Pathik travels $600 \, km$ to his home partly by train and partly by car. He takes $8$ hours if he travels $120 \, km$ by train and the rest by car. He takes $20$ minutes longer if he travels $200 \, km$ by train and the rest by car. Find the speed of the train and the car.

(A) Let the speed of the train be $x \, km/hr$ and the speed of the car be $y \, km/hr$.

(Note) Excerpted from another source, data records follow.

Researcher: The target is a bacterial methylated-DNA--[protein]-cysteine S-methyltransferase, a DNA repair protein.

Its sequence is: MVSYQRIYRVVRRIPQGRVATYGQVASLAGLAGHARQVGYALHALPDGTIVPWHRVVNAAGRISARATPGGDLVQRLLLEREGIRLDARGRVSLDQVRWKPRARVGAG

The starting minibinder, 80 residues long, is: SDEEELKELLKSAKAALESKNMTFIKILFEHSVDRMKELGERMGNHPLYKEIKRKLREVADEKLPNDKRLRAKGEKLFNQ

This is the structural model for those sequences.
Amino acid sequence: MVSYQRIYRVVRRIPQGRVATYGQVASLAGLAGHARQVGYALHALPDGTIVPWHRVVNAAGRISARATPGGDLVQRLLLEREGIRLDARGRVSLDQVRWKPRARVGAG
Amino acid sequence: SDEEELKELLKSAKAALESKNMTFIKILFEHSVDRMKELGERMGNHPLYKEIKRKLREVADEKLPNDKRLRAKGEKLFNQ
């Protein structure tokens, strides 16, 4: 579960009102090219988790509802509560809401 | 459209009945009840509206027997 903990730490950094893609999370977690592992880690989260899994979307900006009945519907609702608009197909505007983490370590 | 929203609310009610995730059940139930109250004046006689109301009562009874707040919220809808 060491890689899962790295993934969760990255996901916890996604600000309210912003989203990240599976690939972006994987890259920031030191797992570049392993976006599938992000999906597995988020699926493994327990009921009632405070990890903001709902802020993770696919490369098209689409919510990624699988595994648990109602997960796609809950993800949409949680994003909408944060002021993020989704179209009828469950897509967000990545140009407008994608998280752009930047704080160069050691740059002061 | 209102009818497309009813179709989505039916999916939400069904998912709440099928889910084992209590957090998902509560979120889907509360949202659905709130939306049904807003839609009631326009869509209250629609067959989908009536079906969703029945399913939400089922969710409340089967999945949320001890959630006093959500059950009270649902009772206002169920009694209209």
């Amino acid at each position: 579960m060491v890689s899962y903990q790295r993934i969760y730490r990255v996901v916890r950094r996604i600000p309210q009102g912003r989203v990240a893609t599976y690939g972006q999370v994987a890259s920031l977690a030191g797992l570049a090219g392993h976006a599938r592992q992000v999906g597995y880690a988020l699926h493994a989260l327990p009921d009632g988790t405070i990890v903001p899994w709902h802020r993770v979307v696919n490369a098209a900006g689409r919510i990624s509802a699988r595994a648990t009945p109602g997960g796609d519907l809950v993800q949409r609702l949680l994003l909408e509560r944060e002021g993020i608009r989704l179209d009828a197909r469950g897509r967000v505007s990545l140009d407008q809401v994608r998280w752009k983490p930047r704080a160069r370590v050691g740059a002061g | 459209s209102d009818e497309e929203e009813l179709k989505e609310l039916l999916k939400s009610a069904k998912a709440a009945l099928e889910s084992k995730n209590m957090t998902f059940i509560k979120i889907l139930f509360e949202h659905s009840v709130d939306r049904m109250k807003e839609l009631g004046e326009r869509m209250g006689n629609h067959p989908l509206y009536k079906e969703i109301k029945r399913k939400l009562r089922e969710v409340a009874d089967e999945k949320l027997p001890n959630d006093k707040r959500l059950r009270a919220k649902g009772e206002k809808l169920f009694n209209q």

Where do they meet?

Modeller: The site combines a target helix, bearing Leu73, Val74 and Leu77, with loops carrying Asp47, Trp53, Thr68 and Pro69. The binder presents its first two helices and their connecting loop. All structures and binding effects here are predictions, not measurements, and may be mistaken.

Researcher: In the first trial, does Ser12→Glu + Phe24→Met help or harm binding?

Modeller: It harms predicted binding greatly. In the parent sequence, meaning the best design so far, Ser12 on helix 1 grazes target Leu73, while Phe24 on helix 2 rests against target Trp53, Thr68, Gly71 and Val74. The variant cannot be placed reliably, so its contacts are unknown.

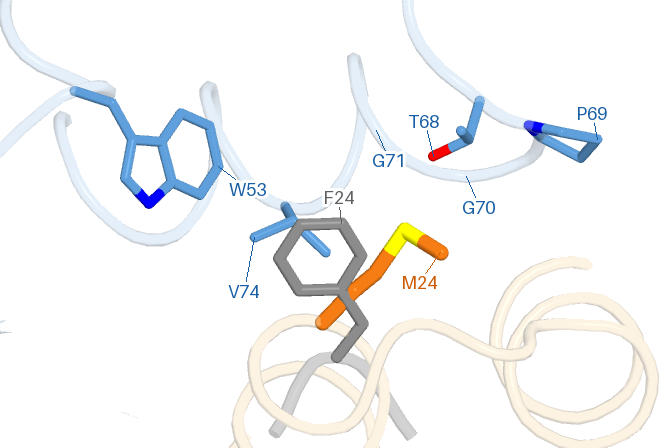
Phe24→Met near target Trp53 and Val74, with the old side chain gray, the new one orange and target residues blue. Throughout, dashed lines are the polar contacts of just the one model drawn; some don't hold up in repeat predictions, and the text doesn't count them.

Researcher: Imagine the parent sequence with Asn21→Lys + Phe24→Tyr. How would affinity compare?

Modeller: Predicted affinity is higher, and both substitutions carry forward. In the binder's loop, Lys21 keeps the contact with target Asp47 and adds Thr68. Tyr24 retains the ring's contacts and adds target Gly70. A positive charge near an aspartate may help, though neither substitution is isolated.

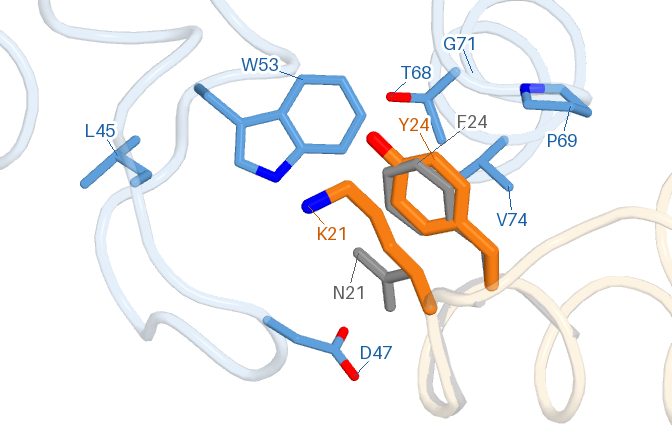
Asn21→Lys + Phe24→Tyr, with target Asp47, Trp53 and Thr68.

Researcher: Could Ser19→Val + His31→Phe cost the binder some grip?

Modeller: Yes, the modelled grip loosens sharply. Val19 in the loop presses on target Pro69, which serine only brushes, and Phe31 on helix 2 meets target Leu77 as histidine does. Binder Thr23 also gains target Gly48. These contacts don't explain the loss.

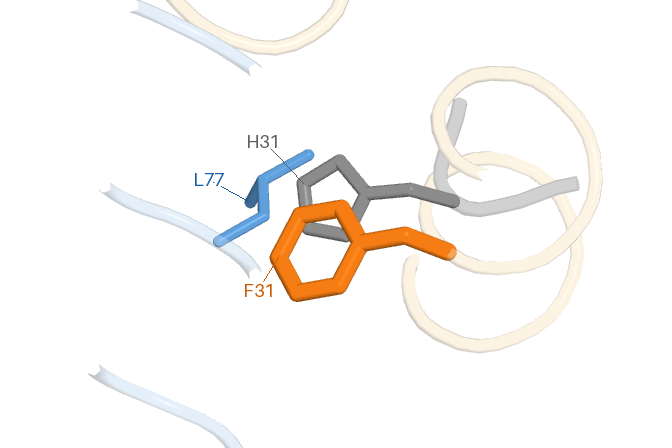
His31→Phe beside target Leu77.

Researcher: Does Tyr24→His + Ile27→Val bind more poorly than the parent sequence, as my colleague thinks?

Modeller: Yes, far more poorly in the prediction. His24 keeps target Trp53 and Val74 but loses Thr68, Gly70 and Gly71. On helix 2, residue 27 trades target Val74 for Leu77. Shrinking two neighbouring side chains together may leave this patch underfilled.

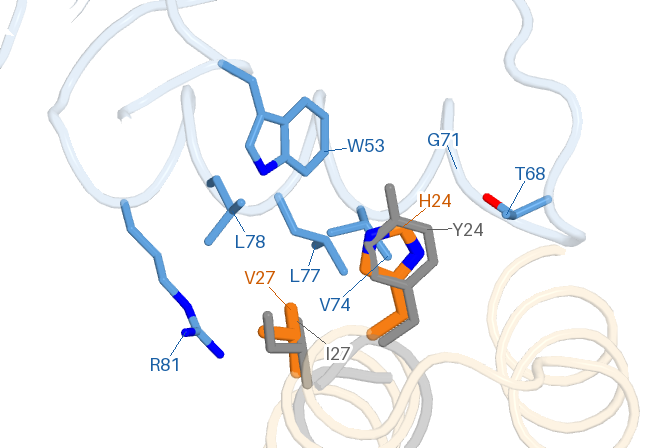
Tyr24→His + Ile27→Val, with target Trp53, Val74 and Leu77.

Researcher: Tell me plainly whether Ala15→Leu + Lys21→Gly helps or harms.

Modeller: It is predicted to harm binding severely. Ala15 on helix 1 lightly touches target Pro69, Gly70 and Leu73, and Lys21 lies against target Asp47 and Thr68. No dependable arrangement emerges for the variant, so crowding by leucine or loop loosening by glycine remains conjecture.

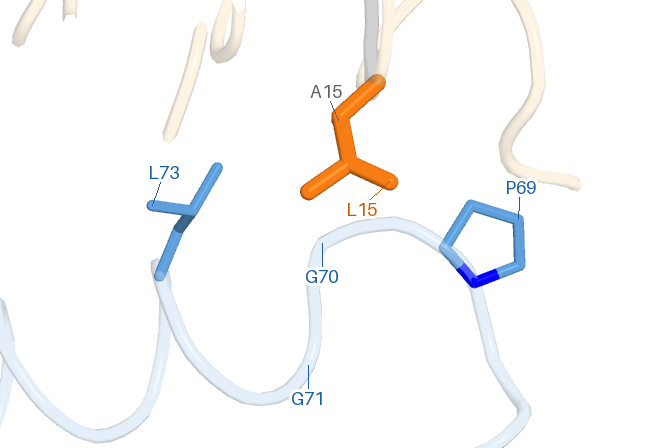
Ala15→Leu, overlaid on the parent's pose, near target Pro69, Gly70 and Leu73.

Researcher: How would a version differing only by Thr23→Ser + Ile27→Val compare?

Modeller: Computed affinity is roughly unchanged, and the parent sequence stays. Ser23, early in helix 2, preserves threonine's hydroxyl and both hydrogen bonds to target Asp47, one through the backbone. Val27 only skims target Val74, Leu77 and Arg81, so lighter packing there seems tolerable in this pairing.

Case $1$: Time taken = $\frac{120}{x} + \frac{480}{y} = 8$ hours. Dividing by $8$,we get $\frac{15}{x} + \frac{60}{y} = 1$.
Case $2$: Time taken = $8$ hours $20$ minutes = $8 + \frac{20}{60} = 8 + \frac{1}{3} = \frac{25}{3}$ hours. The equation is $\frac{200}{x} + \frac{400}{y} = \frac{25}{3}$. Dividing by $25$,we get $\frac{8}{x} + \frac{16}{y} = \frac{1}{3}$.
Let $u = \frac{1}{x}$ and $v = \frac{1}{y}$. The equations become $15u + 60v = 1$ and $8u + 16v = \frac{1}{3}$.
Solving these,we get $u = \frac{1}{60}$ and $v = \frac{1}{80}$.
Thus,$x = 60 \, km/hr$ and $y = 80 \, km/hr$.